I was going to mention the ancient Abbot of Waverley Abbey, who was discovered (much to my regret at missing the event) a few weeks before I started work as a mason's labourer for the old Ministry of Works during another summer holiday from college. This post is yet another excuse for me to put up the photo I took of H.I. heading toward the Abbey one overcast, Autumn day, years ago.
Waverley Abbey was the first Cistercian monastery to be founded in England, and - as always - they chose a beautiful spot to place it, in a wide crook of the river Wey, overlooked by densely wooded hills with swathes of rich pastureland around it for the highly lucrative flocks of sheep. The carp lake is still there and is still well stocked with fish, since there are no monks left to eat them after the Dissolution turned the vast abbey into a convenient source of building materials for local, private buildings.
I had already spent many happy hours alone there - wading in the shallow river and pulling out handfuls of medieval, bronze pins from the gravel bottom that were thrown in during some ancient magical rituals - when I was sent to Waverley as part of a small team to carry out some basic repairs to the crumbling, stone walls.

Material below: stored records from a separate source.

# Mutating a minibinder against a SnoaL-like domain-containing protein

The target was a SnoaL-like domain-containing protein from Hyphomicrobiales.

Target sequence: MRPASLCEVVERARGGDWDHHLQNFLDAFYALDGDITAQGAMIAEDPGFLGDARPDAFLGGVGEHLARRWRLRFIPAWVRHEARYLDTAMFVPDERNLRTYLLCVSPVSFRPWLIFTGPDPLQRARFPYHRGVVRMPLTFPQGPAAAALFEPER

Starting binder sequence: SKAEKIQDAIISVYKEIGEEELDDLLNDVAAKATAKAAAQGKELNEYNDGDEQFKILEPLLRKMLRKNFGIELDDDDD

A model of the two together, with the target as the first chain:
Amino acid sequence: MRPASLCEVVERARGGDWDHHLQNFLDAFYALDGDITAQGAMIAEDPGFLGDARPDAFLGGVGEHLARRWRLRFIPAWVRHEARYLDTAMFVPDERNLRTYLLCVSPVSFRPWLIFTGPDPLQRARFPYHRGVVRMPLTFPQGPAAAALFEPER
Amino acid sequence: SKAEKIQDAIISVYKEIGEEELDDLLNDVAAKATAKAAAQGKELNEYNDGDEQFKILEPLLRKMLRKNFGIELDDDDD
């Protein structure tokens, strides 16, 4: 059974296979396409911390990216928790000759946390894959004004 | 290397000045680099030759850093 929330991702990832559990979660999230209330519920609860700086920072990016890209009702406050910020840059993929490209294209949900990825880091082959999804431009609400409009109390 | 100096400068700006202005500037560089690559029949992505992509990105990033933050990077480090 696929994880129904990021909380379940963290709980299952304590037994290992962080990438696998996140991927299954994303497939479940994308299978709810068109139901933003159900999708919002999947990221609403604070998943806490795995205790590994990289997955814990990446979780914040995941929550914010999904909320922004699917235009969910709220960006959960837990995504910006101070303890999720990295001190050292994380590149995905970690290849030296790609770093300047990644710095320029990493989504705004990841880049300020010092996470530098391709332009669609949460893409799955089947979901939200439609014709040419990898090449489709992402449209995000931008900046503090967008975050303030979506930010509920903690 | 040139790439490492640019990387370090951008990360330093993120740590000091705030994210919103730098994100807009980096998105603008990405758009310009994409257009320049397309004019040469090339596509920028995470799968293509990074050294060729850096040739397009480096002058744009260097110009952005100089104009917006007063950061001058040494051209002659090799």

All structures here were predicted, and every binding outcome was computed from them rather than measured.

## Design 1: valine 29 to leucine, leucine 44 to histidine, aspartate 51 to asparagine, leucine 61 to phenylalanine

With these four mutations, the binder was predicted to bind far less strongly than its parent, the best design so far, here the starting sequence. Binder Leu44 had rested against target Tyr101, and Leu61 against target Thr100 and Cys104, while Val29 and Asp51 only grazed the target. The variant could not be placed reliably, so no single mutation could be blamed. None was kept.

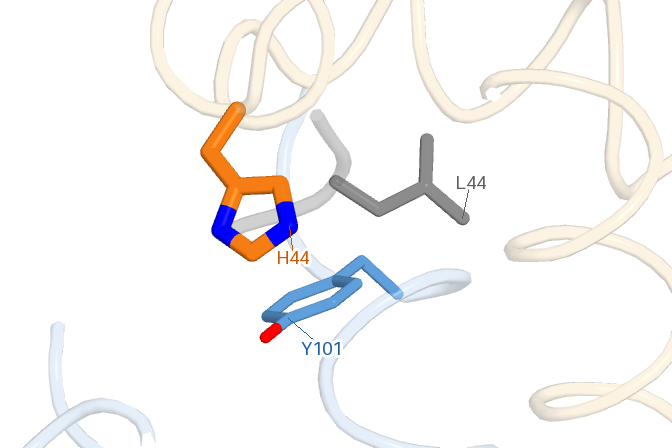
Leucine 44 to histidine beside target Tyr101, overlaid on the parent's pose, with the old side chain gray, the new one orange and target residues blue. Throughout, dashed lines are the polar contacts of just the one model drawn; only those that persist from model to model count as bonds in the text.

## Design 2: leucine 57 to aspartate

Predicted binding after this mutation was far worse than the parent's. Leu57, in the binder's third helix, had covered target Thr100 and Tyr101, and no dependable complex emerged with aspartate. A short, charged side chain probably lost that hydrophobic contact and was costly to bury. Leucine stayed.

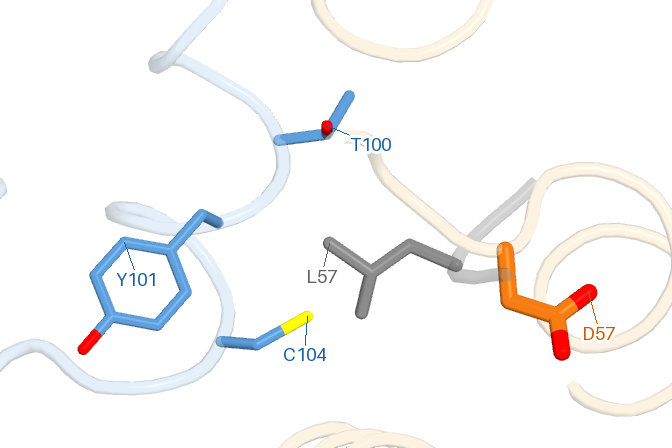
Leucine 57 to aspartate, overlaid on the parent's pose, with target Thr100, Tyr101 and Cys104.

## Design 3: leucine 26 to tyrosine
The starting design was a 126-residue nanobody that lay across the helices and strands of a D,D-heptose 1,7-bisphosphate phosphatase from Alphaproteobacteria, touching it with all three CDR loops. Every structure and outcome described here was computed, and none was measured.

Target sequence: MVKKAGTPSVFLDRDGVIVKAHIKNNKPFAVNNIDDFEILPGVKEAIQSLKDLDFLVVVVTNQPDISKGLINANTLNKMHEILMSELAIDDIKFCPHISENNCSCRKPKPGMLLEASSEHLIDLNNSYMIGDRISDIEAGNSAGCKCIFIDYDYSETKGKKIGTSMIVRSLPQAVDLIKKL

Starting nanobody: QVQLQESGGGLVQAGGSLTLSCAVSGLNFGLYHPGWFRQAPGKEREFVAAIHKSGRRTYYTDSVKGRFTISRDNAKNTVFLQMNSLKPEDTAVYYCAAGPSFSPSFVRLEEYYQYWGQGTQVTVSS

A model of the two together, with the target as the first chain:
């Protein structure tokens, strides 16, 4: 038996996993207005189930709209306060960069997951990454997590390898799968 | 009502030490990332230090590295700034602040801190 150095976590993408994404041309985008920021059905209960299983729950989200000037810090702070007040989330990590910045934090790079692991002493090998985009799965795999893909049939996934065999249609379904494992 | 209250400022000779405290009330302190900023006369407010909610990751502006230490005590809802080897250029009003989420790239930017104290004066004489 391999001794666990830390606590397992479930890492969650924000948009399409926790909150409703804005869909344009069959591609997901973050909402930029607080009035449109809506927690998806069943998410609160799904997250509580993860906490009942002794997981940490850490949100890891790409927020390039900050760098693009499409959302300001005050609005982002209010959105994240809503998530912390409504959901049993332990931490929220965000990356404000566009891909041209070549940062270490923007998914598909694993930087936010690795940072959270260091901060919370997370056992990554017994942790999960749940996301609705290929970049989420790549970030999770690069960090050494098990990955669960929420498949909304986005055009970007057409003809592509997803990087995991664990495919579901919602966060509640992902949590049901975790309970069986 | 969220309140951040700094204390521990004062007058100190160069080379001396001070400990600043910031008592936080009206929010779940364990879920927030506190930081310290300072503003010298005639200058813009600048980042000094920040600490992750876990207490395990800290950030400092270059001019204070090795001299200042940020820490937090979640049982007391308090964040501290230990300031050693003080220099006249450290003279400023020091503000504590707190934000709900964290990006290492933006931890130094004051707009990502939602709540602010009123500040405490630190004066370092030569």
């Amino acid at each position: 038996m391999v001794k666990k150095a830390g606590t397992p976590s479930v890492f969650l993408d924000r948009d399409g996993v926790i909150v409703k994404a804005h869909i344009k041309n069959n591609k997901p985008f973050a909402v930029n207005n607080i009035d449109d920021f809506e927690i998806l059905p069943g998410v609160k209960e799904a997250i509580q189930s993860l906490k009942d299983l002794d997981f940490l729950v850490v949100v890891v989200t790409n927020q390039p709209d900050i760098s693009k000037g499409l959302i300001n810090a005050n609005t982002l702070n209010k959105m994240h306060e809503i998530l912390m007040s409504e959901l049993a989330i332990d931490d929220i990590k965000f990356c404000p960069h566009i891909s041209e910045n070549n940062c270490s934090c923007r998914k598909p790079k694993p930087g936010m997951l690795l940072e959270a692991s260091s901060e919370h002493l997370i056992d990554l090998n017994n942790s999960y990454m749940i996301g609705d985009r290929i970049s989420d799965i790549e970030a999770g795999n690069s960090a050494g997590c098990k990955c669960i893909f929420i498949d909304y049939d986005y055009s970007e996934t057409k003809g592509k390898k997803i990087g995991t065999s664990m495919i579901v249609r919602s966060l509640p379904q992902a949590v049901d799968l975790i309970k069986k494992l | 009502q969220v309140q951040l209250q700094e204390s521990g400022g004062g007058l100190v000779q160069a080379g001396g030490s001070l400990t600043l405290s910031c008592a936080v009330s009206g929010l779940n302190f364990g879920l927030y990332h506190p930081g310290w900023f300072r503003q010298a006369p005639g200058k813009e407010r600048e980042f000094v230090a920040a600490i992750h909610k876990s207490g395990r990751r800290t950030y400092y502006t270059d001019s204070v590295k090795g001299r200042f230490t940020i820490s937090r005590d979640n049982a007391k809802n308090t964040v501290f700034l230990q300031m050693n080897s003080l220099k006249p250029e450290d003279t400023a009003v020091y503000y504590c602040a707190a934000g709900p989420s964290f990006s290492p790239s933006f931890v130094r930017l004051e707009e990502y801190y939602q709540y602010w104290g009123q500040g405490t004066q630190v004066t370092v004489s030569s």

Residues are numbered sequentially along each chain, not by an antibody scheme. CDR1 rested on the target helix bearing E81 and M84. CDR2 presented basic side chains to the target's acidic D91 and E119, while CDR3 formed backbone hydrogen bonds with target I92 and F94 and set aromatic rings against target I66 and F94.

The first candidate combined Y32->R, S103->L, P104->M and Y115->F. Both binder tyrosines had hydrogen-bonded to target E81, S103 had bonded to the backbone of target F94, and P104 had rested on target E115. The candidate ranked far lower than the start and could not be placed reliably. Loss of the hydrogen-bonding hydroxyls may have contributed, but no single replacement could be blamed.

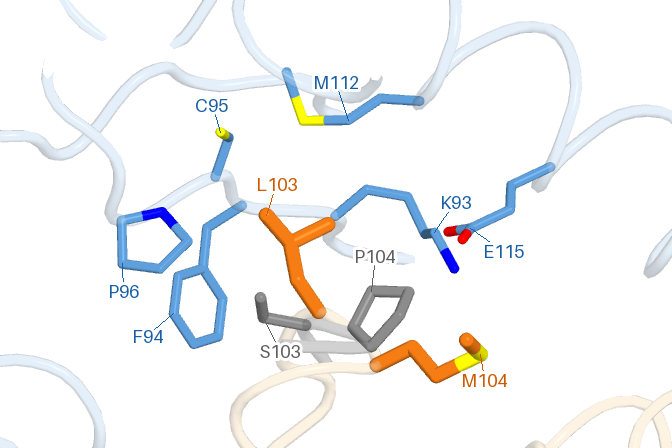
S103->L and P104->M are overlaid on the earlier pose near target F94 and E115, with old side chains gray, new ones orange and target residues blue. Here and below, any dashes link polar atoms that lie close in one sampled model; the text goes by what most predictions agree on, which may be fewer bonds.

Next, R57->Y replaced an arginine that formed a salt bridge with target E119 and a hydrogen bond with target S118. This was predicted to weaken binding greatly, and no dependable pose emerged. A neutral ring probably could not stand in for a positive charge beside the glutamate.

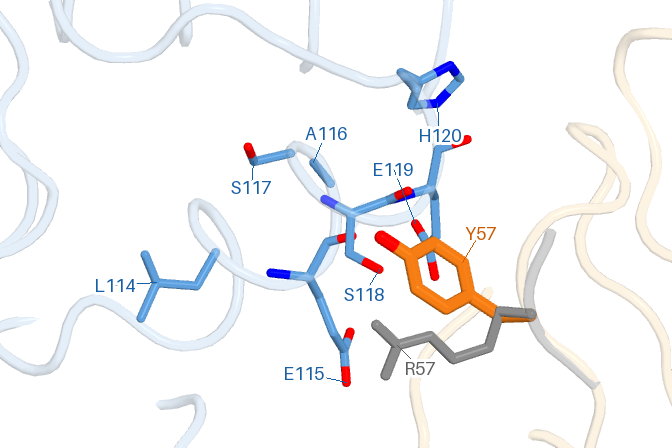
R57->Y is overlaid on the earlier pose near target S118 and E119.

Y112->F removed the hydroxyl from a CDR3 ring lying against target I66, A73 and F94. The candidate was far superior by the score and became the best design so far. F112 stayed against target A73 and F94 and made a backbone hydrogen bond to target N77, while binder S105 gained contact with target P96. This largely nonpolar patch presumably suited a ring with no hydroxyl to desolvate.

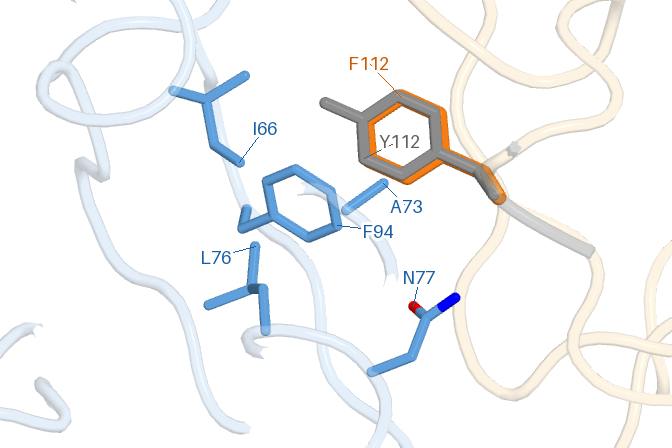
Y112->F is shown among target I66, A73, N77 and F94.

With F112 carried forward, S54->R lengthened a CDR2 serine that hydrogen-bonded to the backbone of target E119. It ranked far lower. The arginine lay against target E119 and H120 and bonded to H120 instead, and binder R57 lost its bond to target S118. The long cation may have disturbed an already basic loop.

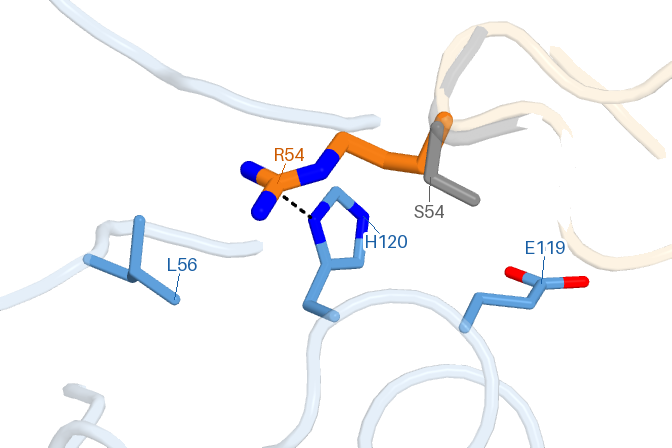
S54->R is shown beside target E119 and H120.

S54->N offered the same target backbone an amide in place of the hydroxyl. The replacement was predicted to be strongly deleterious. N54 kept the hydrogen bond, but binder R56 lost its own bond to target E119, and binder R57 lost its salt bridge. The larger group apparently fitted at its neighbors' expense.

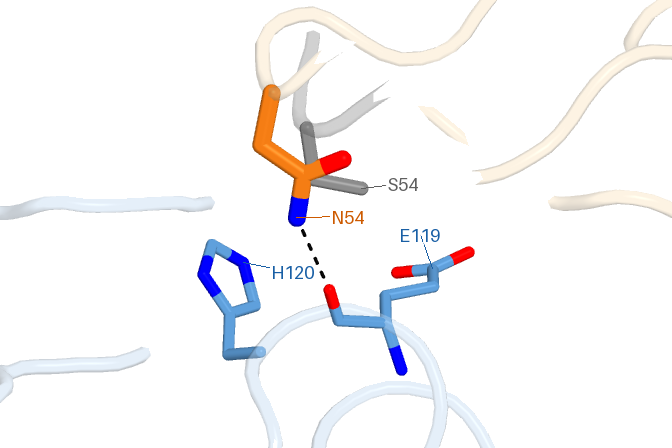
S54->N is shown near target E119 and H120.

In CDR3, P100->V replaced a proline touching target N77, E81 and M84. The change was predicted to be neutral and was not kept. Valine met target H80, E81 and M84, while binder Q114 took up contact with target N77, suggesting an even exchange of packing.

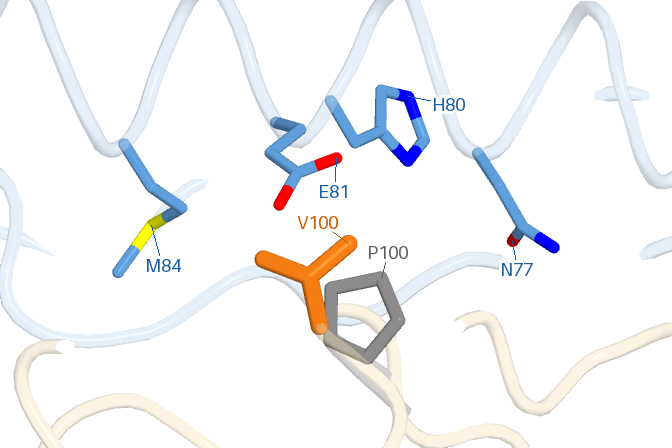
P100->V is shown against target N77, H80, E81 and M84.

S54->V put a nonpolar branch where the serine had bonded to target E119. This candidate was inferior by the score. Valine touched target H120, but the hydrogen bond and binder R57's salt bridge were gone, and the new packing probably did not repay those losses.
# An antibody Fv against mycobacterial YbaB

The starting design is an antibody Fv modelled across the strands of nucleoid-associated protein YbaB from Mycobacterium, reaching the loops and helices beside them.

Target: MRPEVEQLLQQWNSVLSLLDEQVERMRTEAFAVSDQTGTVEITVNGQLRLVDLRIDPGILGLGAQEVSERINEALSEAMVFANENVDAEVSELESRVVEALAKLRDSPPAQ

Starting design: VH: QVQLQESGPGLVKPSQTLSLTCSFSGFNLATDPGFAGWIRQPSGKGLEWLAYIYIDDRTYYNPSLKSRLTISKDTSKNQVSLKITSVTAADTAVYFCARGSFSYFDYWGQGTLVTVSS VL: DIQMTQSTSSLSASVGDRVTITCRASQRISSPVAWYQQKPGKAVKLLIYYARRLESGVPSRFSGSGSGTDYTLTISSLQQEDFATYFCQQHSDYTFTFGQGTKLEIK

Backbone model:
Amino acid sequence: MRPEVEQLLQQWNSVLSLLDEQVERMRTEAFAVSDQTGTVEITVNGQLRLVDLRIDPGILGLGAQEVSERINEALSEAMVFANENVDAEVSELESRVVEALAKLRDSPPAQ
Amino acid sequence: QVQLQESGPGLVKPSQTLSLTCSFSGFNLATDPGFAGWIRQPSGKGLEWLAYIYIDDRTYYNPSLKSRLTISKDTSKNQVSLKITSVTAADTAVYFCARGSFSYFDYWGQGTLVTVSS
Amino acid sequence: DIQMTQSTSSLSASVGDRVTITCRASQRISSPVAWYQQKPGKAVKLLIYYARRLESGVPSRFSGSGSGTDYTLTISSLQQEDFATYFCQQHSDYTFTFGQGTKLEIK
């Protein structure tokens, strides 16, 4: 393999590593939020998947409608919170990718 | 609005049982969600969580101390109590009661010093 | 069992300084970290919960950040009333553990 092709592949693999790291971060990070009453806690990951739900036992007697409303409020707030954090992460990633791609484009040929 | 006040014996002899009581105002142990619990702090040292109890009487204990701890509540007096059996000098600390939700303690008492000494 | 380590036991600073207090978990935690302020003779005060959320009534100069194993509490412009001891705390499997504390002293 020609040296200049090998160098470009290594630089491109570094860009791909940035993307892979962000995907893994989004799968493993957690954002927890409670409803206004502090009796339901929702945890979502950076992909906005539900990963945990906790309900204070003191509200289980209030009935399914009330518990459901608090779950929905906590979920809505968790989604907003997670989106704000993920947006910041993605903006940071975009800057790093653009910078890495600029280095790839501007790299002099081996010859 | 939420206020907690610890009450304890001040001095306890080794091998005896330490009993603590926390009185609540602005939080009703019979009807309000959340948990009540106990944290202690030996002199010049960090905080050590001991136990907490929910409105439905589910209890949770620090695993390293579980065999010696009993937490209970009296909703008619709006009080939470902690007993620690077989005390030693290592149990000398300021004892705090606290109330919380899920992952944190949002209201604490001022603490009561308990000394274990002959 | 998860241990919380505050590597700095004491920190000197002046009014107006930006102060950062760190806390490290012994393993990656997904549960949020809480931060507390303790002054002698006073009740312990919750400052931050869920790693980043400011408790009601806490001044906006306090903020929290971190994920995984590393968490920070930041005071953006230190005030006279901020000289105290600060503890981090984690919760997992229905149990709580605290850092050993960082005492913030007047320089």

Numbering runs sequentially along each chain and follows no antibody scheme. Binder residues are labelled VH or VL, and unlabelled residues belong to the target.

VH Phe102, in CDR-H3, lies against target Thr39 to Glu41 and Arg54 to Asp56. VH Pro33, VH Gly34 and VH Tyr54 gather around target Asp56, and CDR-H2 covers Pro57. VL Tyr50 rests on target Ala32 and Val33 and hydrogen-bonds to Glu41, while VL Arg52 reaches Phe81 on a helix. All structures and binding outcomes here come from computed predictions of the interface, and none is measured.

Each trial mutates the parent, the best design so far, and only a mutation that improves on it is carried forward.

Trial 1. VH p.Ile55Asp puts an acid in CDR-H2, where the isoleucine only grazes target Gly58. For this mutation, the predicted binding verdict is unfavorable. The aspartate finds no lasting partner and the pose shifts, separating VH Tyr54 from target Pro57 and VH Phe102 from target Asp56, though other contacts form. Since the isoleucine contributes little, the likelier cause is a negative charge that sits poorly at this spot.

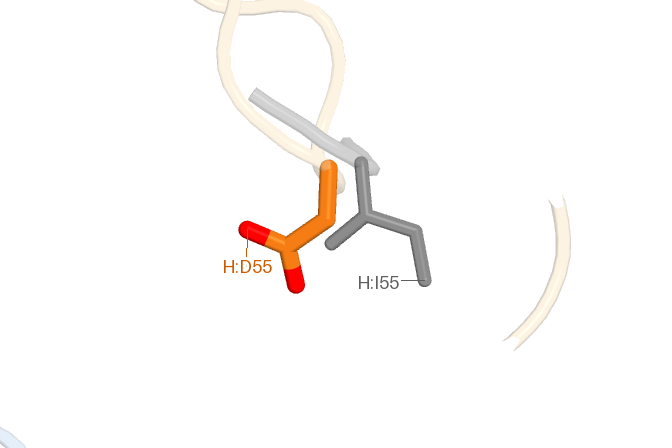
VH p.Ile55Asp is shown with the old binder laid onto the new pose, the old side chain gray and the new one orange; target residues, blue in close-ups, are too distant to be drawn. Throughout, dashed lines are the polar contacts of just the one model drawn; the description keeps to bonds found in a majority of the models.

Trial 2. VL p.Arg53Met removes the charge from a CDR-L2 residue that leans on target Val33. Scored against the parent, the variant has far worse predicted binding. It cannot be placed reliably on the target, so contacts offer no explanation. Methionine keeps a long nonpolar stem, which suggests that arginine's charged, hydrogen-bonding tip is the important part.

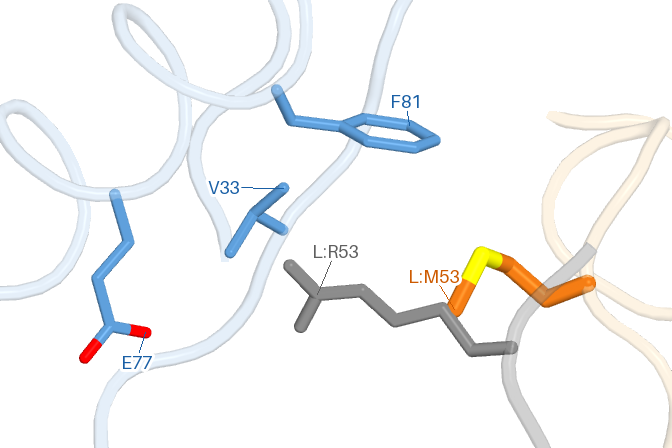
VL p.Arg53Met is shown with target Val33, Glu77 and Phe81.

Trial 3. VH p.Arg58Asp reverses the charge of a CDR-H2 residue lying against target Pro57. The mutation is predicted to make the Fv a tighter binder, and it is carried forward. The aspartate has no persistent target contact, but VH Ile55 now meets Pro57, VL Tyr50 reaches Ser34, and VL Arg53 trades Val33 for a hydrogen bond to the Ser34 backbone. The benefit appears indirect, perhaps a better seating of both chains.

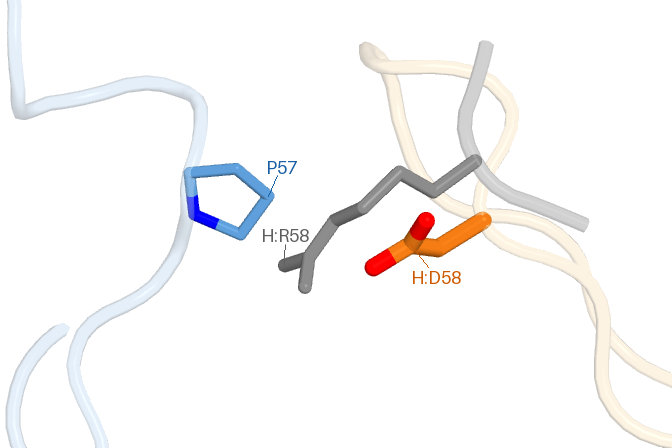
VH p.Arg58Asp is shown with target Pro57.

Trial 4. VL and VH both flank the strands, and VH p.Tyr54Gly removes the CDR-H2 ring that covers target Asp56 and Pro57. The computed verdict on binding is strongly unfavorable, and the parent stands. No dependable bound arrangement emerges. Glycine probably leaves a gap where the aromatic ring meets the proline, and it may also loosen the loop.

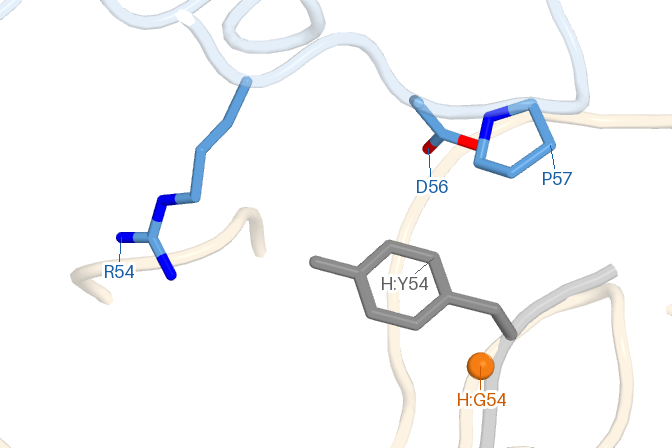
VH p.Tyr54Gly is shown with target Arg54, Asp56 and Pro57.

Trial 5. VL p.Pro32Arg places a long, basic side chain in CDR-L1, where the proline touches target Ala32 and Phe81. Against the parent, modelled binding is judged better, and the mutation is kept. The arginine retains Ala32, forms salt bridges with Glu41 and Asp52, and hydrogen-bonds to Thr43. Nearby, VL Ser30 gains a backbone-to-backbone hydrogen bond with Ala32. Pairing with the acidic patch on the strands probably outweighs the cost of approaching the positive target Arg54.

My old foreman told me that he had been there a few weeks before, when a team of archeologists had unearthed a large, lead coffin belonging to a long-dead abbot, and had decided to open it because it was in such good condition. Normally, these coffins collapse and crumple over the 800 years that they are in the acid-rich ground, but this one was perfectly intact.
They all stood around as two of the team went around the lid, prising it away from the main box, and as they broke the seal, a long gasp was heard as air rushed into the 800 year-old vacuum and the lid was lifted away.
They could hardly believe their eyes at what they saw. The abbot lay there wearing a slight smile and looking as if he had died only a few days before. He had longish, dark hair which was brushed away from his forehead and looked recently oiled and glossy. There was feint colour in his cheeks and his robe was richly embroidered. His hands were clasped across his chest and - miraculously - held a small flower which still had it's original colour in all the petals.
Within a few moments - like the final scene in a Hammer Dracula film - the whole thing turned to dust as oxygen attacked, and a few moments after that, they found themselves staring down at a skeleton lying in a thin bed of grey ash. Nobody had thought to take photographs.